Suinocultura independente. O produtor faz o ciclo completo num único sítio — reunindo gestação e maternidade e as fases de engorda (creche, crescimento e terminação) até o peso de abate, que a Embrapa situa entre 110 kg e 130 kg. Ele é dono do animal e o vende ao mercado. Aqui, o preço à vista importa diretamente, e a margem é a diferença entre esse preço e o custo de produção.
Suinocultura integrada. A produção é segregada em múltiplos sítios, por meio de contratos de integração. Há produtores de leitões desmamados ou até a fase de creche, e produtores que fazem a engorda até o abate em sistemas por lote — all in, all out —, como crechários, terminadores e unidades de creche e terminação (wean to finish). Nesse modelo, o produtor é remunerado pelo serviço que presta, conforme o contrato, e não pela venda do animal ao mercado.
Confundir os dois leva a comparações sem sentido — e a decisões de investimento erradas.

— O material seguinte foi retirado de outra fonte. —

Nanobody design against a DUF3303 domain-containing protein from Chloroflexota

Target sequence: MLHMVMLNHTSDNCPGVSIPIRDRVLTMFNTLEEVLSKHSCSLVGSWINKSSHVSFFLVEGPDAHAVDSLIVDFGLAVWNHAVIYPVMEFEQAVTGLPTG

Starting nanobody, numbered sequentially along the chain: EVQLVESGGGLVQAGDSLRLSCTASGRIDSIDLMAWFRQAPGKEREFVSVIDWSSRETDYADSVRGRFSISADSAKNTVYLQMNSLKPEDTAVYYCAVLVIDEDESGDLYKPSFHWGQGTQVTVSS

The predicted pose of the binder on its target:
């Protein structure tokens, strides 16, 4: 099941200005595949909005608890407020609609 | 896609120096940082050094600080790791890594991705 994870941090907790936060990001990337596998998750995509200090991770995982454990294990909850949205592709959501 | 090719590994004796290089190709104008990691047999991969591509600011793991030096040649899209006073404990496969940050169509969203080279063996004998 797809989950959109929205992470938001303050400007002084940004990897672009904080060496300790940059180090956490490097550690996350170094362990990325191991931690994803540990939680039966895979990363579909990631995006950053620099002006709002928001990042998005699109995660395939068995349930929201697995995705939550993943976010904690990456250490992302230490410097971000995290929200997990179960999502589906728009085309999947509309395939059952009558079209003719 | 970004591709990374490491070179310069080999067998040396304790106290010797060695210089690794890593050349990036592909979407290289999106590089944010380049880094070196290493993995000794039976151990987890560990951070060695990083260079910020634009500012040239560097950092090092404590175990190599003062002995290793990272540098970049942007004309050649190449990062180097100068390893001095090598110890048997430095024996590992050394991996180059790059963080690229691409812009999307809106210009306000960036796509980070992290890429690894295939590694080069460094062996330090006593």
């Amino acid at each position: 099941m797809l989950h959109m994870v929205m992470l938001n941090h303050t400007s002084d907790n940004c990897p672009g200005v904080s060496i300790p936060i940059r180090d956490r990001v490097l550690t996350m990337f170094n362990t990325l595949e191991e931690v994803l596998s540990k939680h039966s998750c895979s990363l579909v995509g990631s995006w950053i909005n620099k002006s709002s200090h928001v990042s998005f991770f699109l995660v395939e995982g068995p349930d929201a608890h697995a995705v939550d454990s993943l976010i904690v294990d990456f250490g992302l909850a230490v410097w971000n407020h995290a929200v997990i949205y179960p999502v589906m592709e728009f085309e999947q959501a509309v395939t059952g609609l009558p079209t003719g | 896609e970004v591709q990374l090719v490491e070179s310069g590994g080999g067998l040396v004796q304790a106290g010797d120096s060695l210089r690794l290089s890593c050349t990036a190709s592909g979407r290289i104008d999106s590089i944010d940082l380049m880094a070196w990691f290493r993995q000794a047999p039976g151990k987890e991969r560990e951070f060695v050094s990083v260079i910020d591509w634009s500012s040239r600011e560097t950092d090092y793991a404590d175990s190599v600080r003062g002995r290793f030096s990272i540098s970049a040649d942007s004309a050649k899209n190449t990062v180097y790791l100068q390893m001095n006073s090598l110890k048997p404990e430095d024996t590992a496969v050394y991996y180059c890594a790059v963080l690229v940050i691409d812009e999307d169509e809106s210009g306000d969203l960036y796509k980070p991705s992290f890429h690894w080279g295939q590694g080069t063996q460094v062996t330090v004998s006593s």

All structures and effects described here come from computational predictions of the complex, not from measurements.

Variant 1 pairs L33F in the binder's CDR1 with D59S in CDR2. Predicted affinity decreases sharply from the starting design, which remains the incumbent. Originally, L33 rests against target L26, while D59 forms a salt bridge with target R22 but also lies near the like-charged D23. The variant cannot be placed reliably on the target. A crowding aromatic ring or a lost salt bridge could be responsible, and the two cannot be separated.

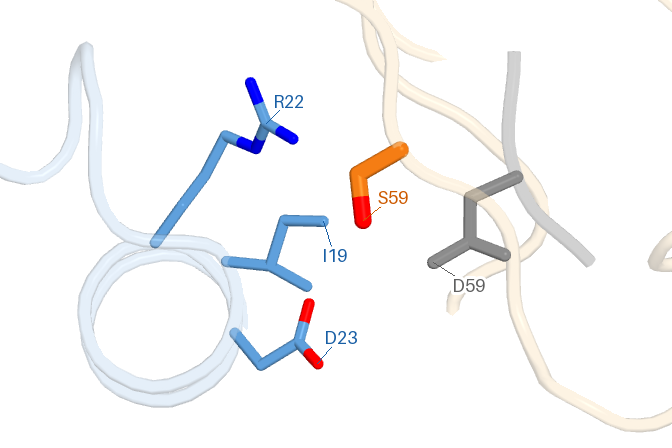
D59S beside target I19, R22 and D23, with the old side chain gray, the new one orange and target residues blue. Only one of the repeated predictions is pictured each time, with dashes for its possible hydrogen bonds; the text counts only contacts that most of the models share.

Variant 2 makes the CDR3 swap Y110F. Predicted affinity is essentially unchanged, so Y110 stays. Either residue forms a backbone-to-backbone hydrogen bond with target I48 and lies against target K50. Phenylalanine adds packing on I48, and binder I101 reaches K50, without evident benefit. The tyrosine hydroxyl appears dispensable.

O que a Embrapa mede, e onde consultar
A Embrapa Suínos e Aves calcula estimativas de custo de produção de suínos no mercado independente para os três estados da região Sul, e as disponibiliza na CIAS — Central de Inteligência de Aves e Suínos.
O formato importa:
- Custos unitários em reais por quilograma de peso vivo
- Detalhamento por componente: alimentação, mão de obra, depreciação, capital e outros
- Evolução em índice — o ICPSuíno (e o ICPFrango, para aves)
- Custo medido dentro da porteira, sem transporte dos animais para o abate
Essas estimativas são usadas por associações e entidades de representação setorial, órgãos públicos, agentes financeiros e instituições de pesquisa e ensino. Para o produtor, servem como referência de conjuntura: comparar o próprio custo com o índice diz mais sobre a saúde do negócio do que acompanhar apenas o preço de venda.
Por que o custo manda no resultado
O maior componente do custo na suinocultura é a alimentação — e a ração é feita majoritariamente de milho e farelo de soja. Isso tem uma consequência que todo produtor sente:
O resultado da suinocultura depende tanto do preço dos grãos quanto do preço do suíno.
Uma alta do milho comprime a margem mesmo com o preço do suíno estável. Uma queda do suíno com grãos caros produz o cenário clássico de prejuízo do setor. É por isso que acompanhar apenas a cotação do animal dá uma leitura incompleta.
Os demais componentes — mão de obra, depreciação de instalações e equipamentos, capital — mudam mais devagar, mas pesam na decisão de investir em automação e climatização, que variam bastante entre sistemas.
O que não publicamos aqui, e por quê
Preço do suíno e custo por quilo mudam continuamente. Publicar um número nesta página seria entregar uma informação que nasce velha e que o leitor pode tomar por atual meses depois.
A conduta correta é consultar a fonte que atualiza: a CIAS, da Embrapa Suínos e Aves, que publica os custos e os índices, e as fontes de cotação do seu estado — associações estaduais de suinocultores, boletins de mercado e a própria integradora, quando for o caso.
Como avaliar se o seu negócio fecha
- Calcule seu custo por quilo de peso vivo, com os mesmos componentes que a Embrapa usa — alimentação, mão de obra, depreciação, capital e outros.
- Compare com o índice publicado pela CIAS para a sua região e período.
- Acompanhe milho e farelo de soja, não só o preço do suíno.
- Considere a escala e o sistema: automação e climatização mudam custo fixo e desempenho.
- Se for integrado, a conta é outra: avalie a remuneração do contrato frente aos seus custos operacionais, e não frente ao preço de mercado do animal.
Este texto é informativo e descreve estrutura de custo e formação de preço. Decisões de investimento e de comercialização pedem números atualizados e assessoria técnica e contábil.